The enforcement judge rejected the application, and the Grenoble Court of Appeal (First Civil Chamber) confirmed that rejection in a judgment of 24 January 2023. The Court of Appeal reasoned that Article L. 355-2 of the Social Security Code renders attachable only pensions paid by French national social-insurance bodies listed in Book III, Title IV and Chapters 1–4 of Title V. Because the European Commission is not such a body, the disability pension fell outside that list. The Court of Appeal further held that Article 23(1) of the EU Staff Regulations alone was insufficient to authorise the garnishment, and concluded that amounts not expressly covered by Article L. 355-2 could not be seized.

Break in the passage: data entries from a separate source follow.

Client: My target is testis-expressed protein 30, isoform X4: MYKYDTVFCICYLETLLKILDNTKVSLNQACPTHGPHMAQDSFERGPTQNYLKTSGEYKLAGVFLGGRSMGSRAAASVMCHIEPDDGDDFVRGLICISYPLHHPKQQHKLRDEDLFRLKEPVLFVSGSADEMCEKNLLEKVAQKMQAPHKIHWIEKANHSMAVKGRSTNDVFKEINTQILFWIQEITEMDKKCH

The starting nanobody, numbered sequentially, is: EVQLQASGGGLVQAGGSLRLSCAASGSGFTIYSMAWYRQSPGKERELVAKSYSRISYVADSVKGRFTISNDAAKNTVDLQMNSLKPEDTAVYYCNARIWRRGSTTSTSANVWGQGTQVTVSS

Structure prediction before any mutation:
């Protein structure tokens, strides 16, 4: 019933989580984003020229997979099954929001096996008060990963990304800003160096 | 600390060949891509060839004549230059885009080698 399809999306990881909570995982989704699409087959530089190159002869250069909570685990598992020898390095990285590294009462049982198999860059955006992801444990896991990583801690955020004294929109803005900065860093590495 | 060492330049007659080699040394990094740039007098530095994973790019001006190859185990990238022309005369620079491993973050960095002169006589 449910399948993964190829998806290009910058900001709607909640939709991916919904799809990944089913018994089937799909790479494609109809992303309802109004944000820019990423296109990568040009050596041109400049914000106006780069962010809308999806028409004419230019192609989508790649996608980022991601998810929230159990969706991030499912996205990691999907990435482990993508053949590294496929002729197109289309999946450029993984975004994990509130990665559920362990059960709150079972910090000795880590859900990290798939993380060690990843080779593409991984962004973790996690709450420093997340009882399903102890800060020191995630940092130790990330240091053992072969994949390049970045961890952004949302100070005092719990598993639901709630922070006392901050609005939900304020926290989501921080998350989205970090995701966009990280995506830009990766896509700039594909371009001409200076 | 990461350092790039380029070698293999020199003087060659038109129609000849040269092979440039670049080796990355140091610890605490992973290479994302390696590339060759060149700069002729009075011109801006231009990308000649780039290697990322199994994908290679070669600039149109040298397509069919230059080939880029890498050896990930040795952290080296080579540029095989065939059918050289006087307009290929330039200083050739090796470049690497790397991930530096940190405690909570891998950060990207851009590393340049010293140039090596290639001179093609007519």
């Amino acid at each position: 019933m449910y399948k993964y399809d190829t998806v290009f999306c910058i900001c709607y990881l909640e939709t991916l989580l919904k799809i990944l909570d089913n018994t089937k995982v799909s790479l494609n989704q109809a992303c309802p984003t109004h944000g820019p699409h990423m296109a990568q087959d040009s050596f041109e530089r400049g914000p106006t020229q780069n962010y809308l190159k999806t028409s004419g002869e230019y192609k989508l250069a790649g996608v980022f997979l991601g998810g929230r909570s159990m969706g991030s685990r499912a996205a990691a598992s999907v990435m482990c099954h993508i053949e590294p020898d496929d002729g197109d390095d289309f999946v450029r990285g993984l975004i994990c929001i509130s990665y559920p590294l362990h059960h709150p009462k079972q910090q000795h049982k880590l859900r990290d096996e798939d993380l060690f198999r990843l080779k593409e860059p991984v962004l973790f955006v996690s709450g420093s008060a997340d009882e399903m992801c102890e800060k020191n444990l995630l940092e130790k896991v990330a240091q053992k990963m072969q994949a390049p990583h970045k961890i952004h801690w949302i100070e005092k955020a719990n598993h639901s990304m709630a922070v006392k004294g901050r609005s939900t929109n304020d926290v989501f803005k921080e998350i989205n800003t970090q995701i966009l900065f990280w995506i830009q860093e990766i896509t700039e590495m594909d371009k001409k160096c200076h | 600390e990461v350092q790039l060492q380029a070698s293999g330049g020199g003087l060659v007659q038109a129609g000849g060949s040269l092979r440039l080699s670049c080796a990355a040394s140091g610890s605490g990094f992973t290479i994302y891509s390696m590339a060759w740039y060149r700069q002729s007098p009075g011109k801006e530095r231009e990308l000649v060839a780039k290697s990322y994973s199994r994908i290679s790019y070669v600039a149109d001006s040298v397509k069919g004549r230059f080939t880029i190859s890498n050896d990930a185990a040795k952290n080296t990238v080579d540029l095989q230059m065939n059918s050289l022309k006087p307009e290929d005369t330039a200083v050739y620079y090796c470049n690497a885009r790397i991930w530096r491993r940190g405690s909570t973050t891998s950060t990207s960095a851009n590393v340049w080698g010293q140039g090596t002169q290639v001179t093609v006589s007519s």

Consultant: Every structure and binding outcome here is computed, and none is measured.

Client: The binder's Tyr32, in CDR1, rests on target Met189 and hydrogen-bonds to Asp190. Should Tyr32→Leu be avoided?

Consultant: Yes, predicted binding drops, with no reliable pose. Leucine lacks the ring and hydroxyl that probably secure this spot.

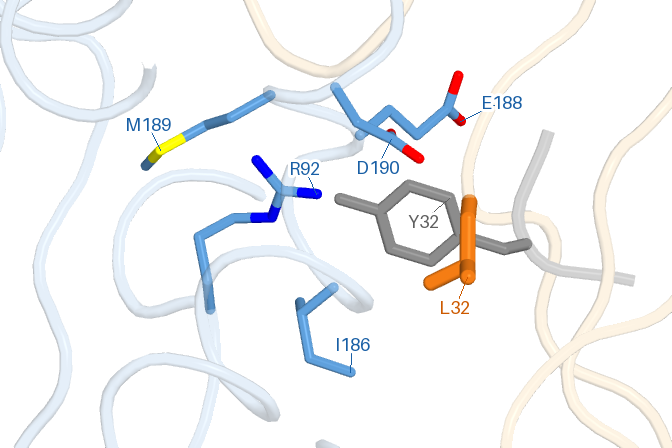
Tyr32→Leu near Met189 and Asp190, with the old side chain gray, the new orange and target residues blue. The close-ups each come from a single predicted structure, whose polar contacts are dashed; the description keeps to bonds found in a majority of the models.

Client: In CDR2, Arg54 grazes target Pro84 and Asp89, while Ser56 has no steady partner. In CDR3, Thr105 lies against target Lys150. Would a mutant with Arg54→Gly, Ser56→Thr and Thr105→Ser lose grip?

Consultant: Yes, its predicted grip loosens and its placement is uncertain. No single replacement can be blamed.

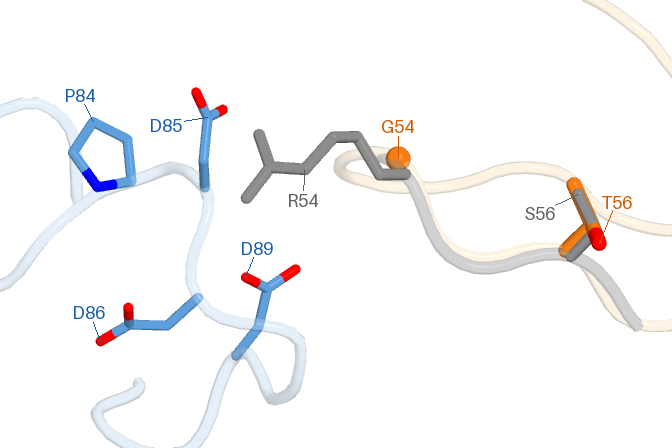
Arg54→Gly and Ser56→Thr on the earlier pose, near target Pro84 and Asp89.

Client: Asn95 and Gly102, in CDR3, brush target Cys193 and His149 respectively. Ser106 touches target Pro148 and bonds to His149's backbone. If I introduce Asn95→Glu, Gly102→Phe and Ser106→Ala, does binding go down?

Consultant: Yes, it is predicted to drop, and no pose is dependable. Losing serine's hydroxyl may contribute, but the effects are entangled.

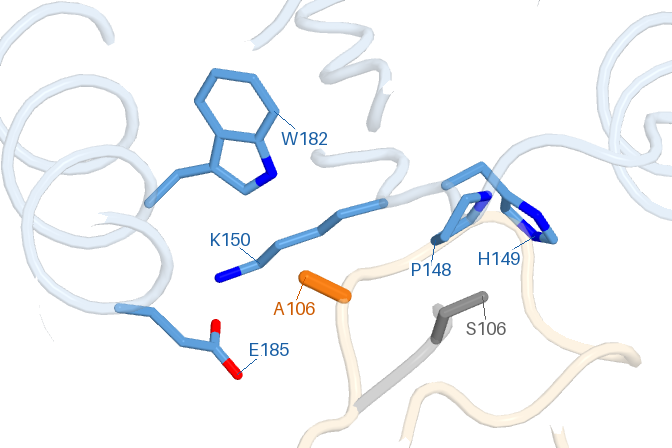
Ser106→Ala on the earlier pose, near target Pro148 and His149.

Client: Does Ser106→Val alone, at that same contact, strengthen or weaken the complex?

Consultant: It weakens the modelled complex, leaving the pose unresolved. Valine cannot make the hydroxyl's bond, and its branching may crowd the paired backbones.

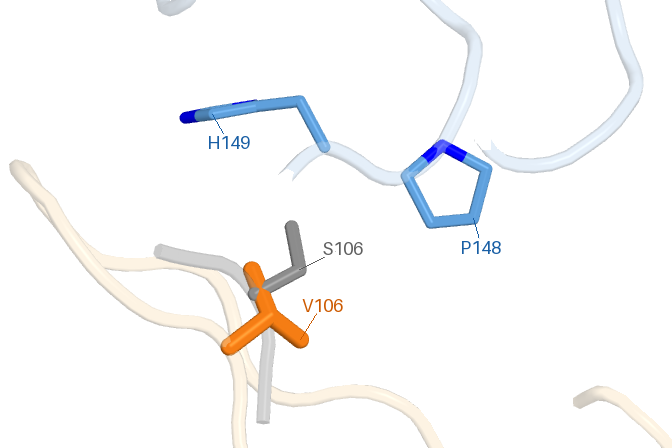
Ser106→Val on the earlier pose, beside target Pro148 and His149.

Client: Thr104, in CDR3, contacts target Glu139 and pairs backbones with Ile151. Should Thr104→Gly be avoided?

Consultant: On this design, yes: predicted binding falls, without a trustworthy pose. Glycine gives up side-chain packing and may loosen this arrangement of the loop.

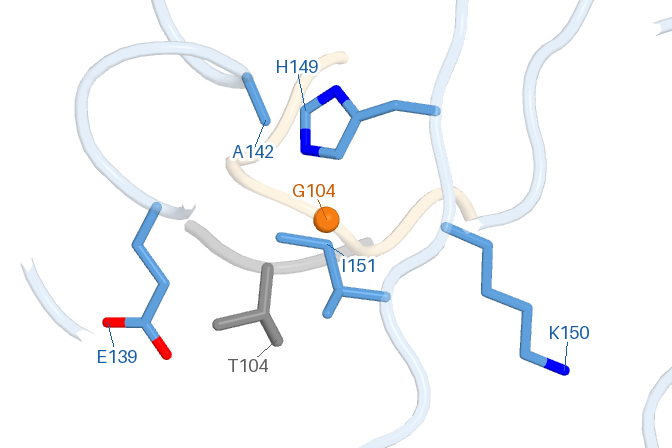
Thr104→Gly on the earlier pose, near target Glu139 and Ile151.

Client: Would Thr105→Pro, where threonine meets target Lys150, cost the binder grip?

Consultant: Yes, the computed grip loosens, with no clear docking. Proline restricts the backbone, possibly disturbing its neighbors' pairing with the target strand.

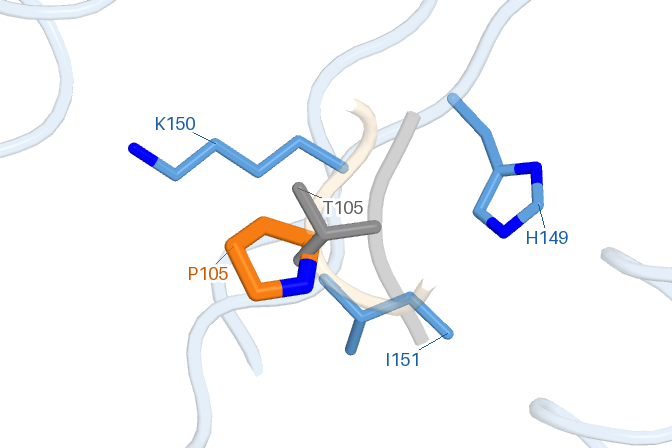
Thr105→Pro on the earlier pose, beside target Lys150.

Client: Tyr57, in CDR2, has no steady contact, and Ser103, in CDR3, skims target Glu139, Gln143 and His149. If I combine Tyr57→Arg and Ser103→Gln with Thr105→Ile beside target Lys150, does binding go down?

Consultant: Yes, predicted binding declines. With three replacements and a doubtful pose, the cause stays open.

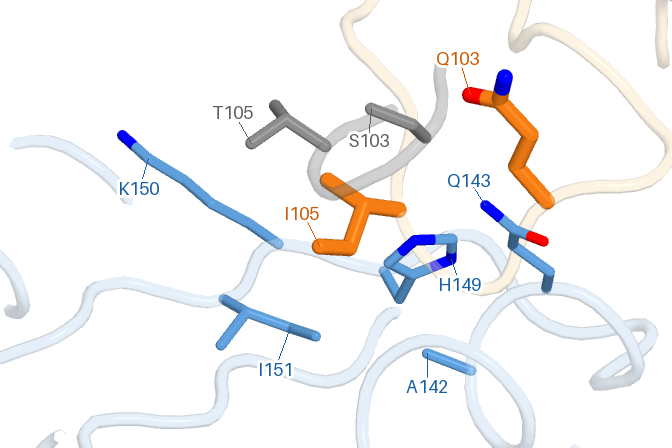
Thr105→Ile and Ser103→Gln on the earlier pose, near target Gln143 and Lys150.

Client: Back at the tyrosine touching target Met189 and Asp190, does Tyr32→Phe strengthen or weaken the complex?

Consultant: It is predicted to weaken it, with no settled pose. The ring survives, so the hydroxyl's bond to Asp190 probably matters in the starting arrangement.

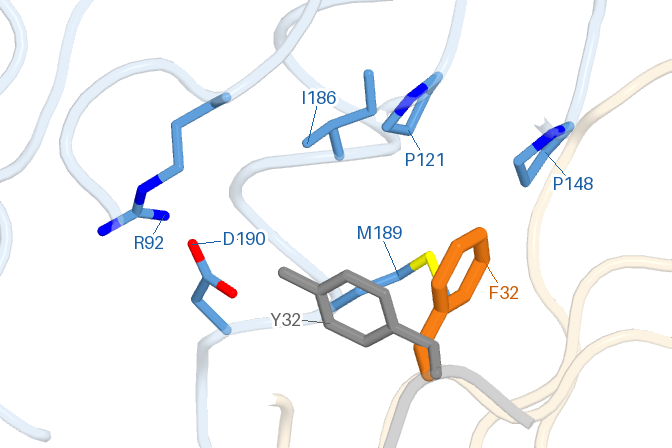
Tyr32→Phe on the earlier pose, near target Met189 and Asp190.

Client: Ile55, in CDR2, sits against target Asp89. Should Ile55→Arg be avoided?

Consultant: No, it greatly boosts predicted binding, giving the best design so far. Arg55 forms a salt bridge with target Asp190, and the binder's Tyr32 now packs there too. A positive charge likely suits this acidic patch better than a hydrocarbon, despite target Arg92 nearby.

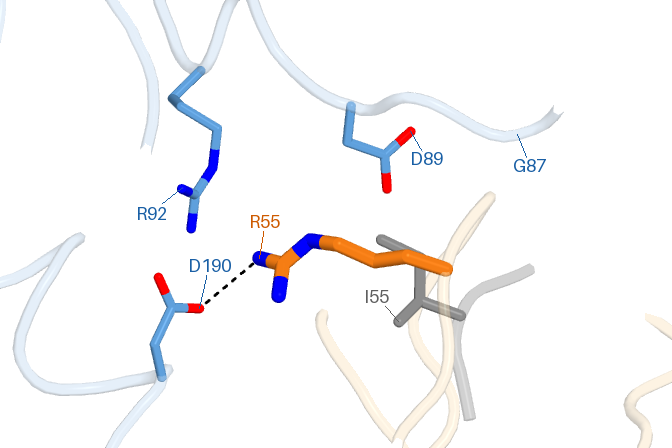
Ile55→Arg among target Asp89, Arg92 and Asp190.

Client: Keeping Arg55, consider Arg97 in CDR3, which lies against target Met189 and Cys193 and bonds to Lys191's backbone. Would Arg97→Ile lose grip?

The Bank appealed to the Court of Cassation on a single ground, arguing that the Court of Appeal had misread both French enforcement law and EU law by treating the pension as categorically immune from attachment.
The Court’s Holding
The Court of Cassation quashed the Grenoble judgment in its entirety. The Court held that a disability pension paid to a former EU official is attachable under the domestic law of the member state in which the official is domiciled, subject to the conditions and limits that law prescribes. The privileges and immunities granted to EU officials under the Staff Regulations (Regulation No. 31 (EEC) / 11 (EAEC)) exist solely in the interest of the Union and do not exempt officials from their private obligations. In private-law relations between individuals, EU officials remain fully subject to applicable national law regardless of any such privileges.

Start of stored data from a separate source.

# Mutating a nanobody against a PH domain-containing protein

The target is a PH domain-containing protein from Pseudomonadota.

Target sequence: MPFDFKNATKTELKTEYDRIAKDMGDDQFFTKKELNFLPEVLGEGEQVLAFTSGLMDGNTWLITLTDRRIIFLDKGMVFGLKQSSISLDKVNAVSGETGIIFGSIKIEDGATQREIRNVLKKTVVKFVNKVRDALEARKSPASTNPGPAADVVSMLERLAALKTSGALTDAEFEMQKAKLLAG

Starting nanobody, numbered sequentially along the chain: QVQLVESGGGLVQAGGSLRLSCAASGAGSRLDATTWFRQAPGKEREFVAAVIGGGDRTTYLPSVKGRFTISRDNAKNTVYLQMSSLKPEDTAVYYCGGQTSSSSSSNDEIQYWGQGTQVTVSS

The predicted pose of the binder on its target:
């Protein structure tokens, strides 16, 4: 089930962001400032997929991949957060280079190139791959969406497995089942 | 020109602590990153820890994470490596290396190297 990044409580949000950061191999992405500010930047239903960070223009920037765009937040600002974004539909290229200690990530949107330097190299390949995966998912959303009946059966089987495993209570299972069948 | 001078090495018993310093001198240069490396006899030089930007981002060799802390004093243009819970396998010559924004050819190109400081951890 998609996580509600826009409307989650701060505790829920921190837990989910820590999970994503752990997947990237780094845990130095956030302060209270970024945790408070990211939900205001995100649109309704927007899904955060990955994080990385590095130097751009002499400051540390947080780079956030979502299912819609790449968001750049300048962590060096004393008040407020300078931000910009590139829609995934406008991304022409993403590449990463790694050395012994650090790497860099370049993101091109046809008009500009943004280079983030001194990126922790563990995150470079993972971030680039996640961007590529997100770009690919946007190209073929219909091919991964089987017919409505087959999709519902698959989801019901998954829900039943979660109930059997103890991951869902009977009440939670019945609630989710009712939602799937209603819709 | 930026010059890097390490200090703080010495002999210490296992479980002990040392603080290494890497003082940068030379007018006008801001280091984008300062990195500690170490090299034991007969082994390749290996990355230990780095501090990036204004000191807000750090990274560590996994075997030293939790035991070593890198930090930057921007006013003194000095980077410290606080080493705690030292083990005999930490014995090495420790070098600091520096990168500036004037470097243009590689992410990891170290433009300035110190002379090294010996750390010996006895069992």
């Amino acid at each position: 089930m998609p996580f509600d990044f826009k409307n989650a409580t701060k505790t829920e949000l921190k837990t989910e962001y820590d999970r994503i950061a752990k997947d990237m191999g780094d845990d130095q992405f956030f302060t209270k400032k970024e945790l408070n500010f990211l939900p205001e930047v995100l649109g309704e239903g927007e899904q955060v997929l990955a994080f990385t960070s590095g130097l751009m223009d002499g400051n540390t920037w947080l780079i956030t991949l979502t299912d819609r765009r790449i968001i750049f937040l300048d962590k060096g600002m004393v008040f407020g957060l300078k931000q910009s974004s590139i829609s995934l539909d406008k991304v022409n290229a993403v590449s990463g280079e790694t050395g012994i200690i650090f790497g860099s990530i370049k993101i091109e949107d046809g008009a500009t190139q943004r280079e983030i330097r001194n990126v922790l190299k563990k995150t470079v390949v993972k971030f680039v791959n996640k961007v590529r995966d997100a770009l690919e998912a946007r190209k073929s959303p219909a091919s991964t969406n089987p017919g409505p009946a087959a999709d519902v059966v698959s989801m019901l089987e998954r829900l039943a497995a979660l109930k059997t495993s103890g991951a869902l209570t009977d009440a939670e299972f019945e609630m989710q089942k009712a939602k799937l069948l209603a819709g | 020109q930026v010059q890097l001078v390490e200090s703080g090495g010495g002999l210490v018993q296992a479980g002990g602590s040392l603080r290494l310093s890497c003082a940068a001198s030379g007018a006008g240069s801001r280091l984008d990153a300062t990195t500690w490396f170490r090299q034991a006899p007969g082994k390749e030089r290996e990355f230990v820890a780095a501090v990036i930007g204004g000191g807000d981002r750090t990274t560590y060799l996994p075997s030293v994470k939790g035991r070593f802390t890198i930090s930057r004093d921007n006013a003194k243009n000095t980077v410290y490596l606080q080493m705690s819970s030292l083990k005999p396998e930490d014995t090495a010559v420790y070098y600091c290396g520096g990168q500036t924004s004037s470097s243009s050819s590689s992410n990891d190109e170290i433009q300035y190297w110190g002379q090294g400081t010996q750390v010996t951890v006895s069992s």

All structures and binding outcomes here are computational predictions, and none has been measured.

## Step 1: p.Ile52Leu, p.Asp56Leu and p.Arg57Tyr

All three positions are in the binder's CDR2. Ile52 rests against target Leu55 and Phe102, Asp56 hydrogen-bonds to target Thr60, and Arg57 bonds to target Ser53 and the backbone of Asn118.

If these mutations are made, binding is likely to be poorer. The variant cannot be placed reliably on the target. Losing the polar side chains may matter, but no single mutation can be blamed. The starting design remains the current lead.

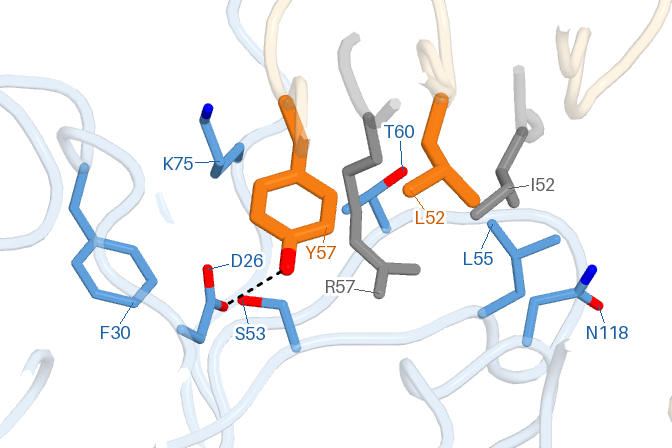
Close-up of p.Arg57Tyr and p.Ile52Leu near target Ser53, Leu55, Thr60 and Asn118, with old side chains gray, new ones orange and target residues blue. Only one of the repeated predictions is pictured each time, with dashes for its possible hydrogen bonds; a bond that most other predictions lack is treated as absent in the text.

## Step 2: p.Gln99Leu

Applying that principle to French law, the Court found that Articles L. 112-1 and R. 112-1 of the Code of Civil Enforcement Procedures establish a general rule that all assets of a debtor may be seized unless a specific statutory provision declares them exempt. No such provision exempts an EU disability pension. The Court further noted that Article R. 3252-7 of the Labour Code places jurisdiction with the enforcement judge of the debtor’s domicile — here, France — confirming that French courts have competence over the garnishment. The Court of Appeal’s reliance on the closed list in Article L. 355-2 of the Social Security Code was therefore legally erroneous.
The case was remitted to the Lyon Court of Appeal for fresh determination. M. [W] was ordered to pay costs and €3,000 to the Bank under Article 700 of the Code of Civil Procedure.
Key Takeaways
- An EU disability pension paid to a former official domiciled in France is subject to French wage-garnishment (saisie des rémunérations) proceedings under Articles L. 3252-1 et seq. of the Labour Code.

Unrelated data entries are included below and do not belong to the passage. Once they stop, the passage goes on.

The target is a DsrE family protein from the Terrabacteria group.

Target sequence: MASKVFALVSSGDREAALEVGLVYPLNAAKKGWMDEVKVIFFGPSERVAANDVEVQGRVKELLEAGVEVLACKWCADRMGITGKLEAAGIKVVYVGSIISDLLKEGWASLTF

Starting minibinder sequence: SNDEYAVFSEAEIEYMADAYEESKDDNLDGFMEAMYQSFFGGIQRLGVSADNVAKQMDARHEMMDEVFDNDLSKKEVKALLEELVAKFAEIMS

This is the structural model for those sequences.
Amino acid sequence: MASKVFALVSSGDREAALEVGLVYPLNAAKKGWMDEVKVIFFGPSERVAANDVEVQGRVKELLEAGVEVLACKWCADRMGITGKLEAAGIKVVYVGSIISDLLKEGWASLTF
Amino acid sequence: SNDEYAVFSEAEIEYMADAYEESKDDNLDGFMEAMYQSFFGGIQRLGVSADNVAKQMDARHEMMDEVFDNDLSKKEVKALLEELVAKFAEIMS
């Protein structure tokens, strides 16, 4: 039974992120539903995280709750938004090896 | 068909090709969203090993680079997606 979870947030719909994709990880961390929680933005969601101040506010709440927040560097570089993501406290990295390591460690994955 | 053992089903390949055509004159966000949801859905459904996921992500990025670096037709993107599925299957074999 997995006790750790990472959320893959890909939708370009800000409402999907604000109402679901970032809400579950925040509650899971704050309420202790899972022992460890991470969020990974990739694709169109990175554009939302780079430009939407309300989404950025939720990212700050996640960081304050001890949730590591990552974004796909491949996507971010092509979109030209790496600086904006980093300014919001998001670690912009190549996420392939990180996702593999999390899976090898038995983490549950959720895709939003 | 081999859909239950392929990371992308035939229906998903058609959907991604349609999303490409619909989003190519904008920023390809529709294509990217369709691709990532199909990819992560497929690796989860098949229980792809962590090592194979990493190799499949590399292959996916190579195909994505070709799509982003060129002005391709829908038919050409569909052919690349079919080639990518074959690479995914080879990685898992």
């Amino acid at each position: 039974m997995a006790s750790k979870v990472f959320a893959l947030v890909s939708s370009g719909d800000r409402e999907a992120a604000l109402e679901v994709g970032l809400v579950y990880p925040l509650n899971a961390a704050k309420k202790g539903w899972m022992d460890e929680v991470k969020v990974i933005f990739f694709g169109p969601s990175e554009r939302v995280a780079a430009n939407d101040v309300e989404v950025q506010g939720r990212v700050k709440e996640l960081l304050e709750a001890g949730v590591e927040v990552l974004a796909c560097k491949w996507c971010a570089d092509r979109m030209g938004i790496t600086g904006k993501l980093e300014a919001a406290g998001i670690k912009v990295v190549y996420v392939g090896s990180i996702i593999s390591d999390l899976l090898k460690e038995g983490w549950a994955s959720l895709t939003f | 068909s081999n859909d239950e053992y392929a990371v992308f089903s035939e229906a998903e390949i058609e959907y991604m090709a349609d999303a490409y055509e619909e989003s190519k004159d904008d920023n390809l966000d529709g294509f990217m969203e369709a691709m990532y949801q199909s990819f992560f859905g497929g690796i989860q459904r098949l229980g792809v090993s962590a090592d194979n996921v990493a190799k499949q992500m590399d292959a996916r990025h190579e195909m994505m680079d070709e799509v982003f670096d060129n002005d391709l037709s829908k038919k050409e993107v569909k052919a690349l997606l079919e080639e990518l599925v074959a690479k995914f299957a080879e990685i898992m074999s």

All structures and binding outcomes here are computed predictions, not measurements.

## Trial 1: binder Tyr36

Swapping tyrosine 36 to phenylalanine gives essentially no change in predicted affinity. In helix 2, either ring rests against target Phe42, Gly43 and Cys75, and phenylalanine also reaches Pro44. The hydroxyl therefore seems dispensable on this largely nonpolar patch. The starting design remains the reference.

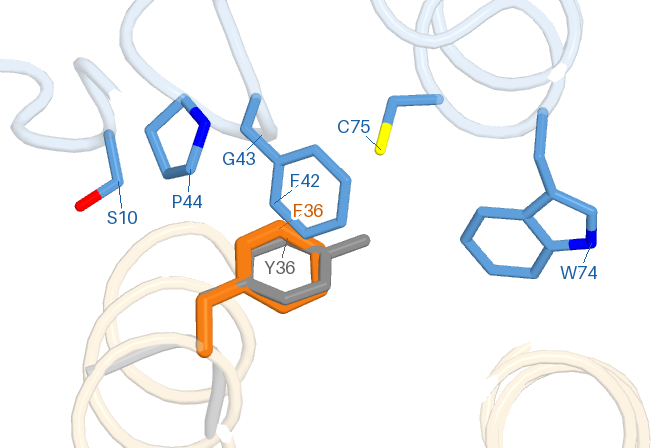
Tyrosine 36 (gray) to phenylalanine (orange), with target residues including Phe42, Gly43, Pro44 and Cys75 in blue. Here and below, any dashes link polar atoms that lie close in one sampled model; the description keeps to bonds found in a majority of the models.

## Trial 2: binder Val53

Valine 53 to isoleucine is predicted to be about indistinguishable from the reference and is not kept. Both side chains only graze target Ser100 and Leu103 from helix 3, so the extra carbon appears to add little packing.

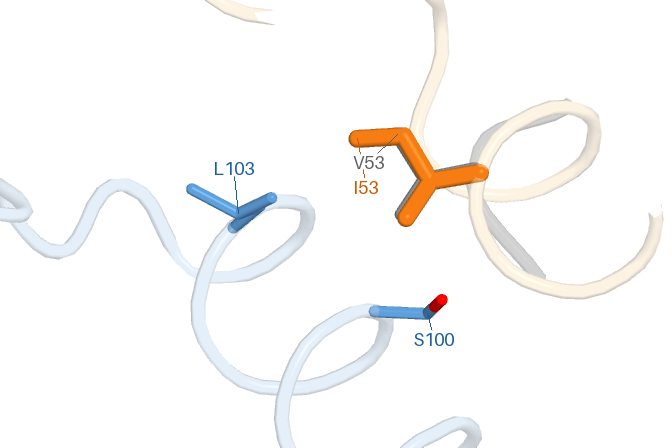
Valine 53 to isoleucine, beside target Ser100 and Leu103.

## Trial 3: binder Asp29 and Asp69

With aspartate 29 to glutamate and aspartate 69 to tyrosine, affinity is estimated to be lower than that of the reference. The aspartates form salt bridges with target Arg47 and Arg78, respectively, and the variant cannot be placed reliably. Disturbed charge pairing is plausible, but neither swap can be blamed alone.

- EU privileges and immunities conferred by the Staff Regulations do not shield officials from their private financial obligations; in private disputes they are fully bound by national law.
- The general attachability rule in Articles L. 112-1 and R. 112-1 of the Code of Civil Enforcement Procedures applies to EU pensions: exemption requires an express statutory provision, and none exists for EU disability pensions.
- Article L. 355-2 of the Social Security Code — which lists attachable French national pensions — is not an exhaustive register of all attachable income; the Court of Appeal erred in treating its silence on EU pensions as a prohibition.
Why It Matters
This decision resolves a significant gap in French enforcement practice regarding the pensions of current and former EU civil servants living in France. By clarifying that no special exemption exists for European Commission disability pensions, the Court of Cassation aligns French enforcement law with both the general principle of debtor liability and the EU case law of the former Court of First Instance (Hogan, T-497/93; Lucaccioni, T-394/02), which established that EU officials must honour their private obligations under national law. Creditors holding enforceable titles against EU pensioners domiciled in France can now seek garnishment through the ordinary French wage-attachment procedure.
The ruling also serves as a reminder that courts must not infer exemption from a statute’s silence. The attachability of an asset depends on whether the law expressly declares it immune, not on whether it appears on a specific list of seizable income. This interpretive principle has broader implications for French enforcement proceedings involving income streams from supranational or foreign public bodies.